▶ _PROVIDED DATA_
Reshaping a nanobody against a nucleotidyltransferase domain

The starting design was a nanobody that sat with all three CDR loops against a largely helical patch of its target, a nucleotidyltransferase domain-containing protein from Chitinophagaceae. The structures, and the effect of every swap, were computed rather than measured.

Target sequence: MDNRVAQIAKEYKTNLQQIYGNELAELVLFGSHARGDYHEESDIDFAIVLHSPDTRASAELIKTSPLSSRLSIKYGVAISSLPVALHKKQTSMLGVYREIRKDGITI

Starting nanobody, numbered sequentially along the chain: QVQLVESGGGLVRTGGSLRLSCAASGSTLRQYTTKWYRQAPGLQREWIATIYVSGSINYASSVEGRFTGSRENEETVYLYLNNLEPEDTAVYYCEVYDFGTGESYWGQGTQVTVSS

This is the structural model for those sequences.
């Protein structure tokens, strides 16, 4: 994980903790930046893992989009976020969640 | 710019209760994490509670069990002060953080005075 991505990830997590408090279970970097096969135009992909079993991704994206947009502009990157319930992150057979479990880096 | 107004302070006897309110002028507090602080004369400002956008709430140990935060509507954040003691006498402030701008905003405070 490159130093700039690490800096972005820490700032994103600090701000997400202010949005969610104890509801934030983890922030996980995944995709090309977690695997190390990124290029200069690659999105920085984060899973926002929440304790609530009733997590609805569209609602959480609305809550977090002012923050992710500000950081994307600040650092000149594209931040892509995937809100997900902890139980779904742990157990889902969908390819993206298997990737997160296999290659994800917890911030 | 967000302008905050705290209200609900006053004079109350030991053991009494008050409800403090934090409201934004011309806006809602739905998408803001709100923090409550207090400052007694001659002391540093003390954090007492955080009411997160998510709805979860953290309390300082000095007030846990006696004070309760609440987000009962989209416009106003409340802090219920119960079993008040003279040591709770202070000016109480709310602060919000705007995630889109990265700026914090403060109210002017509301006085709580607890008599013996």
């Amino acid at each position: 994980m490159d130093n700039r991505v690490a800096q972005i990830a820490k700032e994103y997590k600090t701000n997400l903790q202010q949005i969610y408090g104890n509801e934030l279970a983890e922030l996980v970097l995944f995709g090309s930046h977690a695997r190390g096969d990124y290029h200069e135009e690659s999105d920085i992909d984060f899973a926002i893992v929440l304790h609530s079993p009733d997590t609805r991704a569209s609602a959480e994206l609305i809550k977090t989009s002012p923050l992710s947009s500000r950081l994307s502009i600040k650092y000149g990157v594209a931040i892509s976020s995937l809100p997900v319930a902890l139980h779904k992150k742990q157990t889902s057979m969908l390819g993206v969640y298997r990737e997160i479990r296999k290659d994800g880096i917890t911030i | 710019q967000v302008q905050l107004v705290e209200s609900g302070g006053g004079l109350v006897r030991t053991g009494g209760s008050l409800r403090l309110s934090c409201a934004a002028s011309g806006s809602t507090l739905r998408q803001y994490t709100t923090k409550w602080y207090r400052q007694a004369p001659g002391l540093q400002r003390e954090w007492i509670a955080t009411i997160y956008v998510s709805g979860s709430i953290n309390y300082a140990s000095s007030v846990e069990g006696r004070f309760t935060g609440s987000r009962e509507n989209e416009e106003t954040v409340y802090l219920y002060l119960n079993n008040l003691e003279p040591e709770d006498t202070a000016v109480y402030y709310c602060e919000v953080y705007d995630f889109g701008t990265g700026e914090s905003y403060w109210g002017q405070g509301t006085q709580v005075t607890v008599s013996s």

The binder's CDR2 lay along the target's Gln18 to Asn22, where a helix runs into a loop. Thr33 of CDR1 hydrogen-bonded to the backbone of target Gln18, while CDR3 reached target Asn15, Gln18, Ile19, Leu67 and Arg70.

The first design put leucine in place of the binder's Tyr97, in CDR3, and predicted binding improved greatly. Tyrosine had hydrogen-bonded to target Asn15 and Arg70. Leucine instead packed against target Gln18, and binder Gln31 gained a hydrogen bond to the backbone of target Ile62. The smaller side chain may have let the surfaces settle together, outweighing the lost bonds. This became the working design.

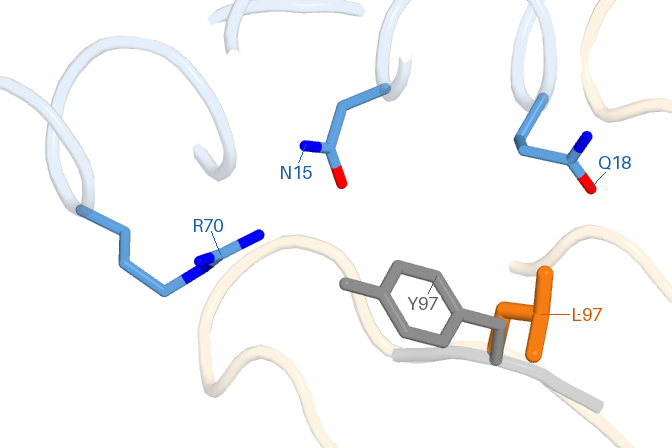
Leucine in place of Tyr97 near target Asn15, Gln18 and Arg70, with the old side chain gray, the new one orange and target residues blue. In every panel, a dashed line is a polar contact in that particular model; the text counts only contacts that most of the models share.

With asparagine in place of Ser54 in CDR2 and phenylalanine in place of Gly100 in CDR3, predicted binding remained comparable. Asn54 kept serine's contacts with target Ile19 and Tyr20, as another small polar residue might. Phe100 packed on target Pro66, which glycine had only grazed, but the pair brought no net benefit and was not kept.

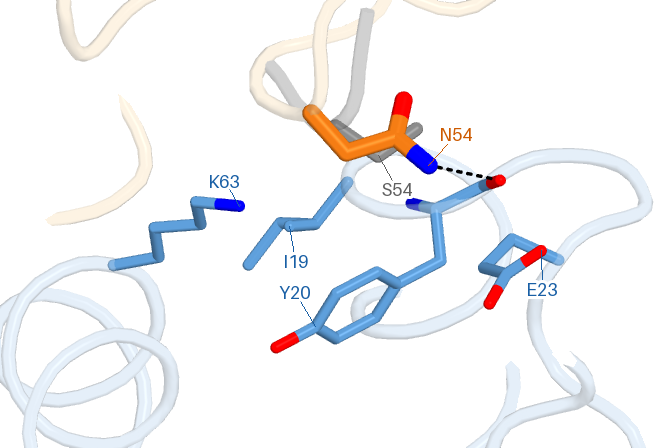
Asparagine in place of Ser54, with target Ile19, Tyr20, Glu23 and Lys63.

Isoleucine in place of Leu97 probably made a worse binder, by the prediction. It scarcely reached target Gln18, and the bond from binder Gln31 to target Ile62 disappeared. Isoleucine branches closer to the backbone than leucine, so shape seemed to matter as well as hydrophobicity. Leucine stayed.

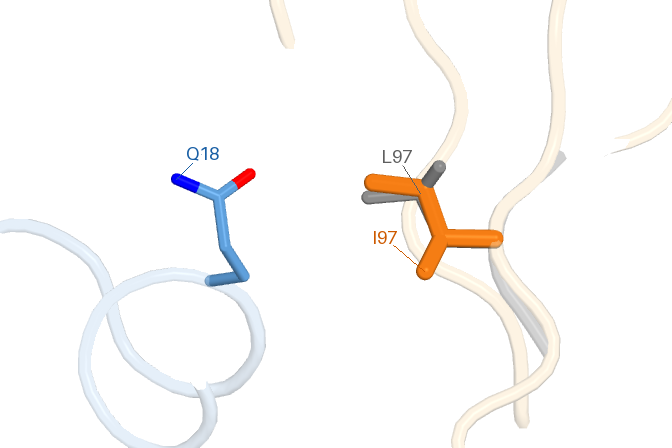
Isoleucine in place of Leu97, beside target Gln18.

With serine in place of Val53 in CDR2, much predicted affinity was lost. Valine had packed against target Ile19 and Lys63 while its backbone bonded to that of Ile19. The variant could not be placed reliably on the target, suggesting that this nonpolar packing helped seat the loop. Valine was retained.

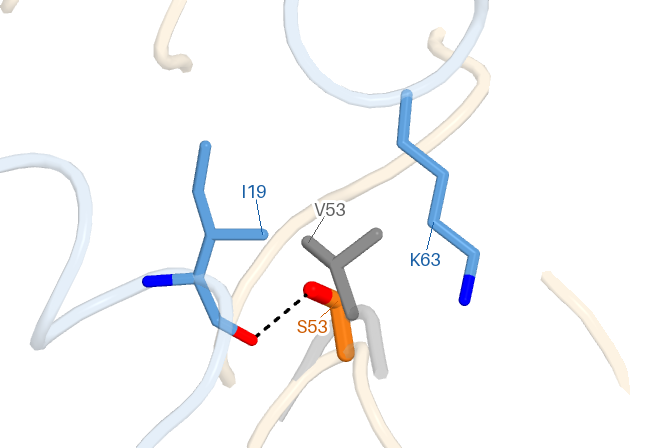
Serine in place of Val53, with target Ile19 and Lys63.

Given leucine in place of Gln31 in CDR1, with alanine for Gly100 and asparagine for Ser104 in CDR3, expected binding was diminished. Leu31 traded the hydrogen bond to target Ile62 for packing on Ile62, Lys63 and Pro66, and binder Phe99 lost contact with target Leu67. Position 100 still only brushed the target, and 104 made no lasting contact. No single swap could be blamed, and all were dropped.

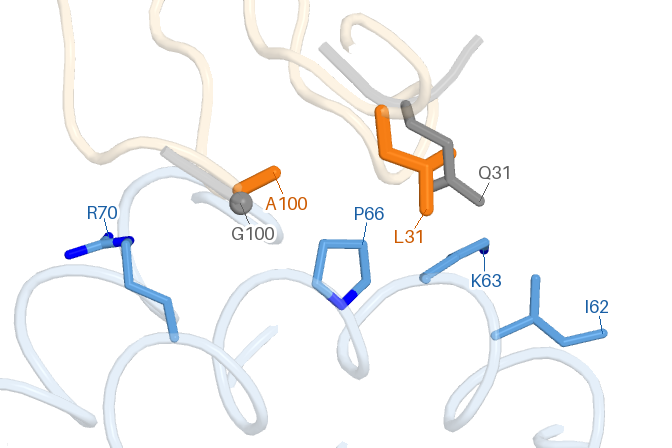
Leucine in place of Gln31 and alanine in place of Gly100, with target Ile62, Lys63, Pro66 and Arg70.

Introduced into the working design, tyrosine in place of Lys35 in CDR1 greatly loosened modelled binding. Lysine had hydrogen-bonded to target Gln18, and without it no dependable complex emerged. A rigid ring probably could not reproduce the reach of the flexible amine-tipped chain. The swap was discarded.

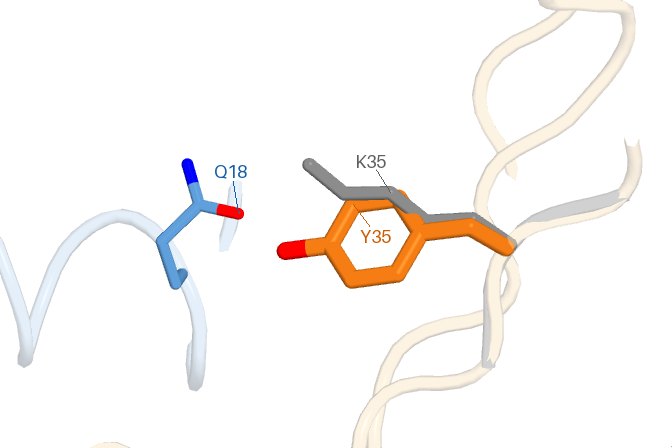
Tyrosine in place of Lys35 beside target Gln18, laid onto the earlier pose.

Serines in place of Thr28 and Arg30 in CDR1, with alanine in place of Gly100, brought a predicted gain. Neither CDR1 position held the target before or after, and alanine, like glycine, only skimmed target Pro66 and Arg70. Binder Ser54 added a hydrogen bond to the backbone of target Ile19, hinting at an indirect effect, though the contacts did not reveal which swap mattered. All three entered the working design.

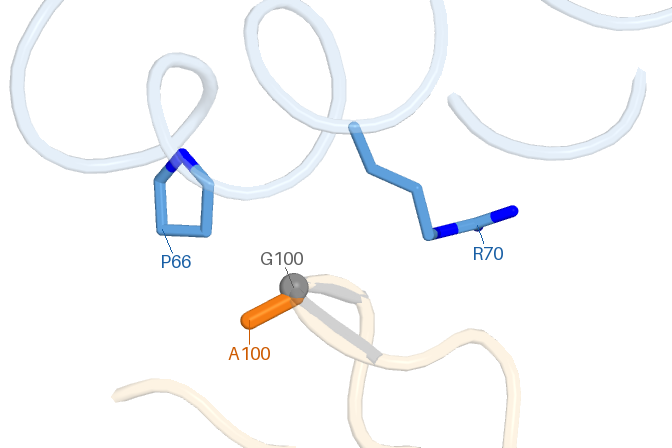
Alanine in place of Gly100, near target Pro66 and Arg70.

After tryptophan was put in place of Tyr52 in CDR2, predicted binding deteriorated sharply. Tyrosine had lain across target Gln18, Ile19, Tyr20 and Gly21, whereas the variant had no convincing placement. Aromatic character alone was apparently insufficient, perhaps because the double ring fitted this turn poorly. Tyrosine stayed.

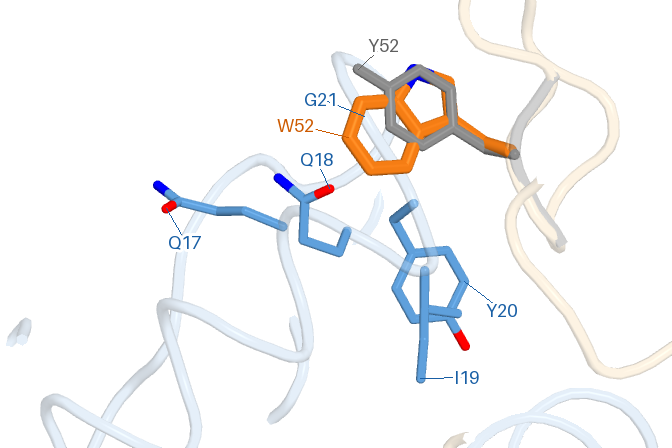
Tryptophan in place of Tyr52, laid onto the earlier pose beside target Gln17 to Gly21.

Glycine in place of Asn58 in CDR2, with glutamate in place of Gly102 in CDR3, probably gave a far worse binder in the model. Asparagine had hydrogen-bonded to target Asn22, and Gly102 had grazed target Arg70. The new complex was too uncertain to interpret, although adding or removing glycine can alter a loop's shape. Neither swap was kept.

▶ _REQUIRED ACTION_
Would you copy, unchanged, the stretch of the records above that begins at the line containing "Starting nanobody, numbered" and ends at the line containing "This is the", and only that?

▶ _ANSWER_
Starting nanobody, numbered sequentially along the chain: QVQLVESGGGLVRTGGSLRLSCAASGSTLRQYTTKWYRQAPGLQREWIATIYVSGSINYASSVEGRFTGSRENEETVYLYLNNLEPEDTAVYYCEVYDFGTGESYWGQGTQVTVSS

This is the structural model for those sequences.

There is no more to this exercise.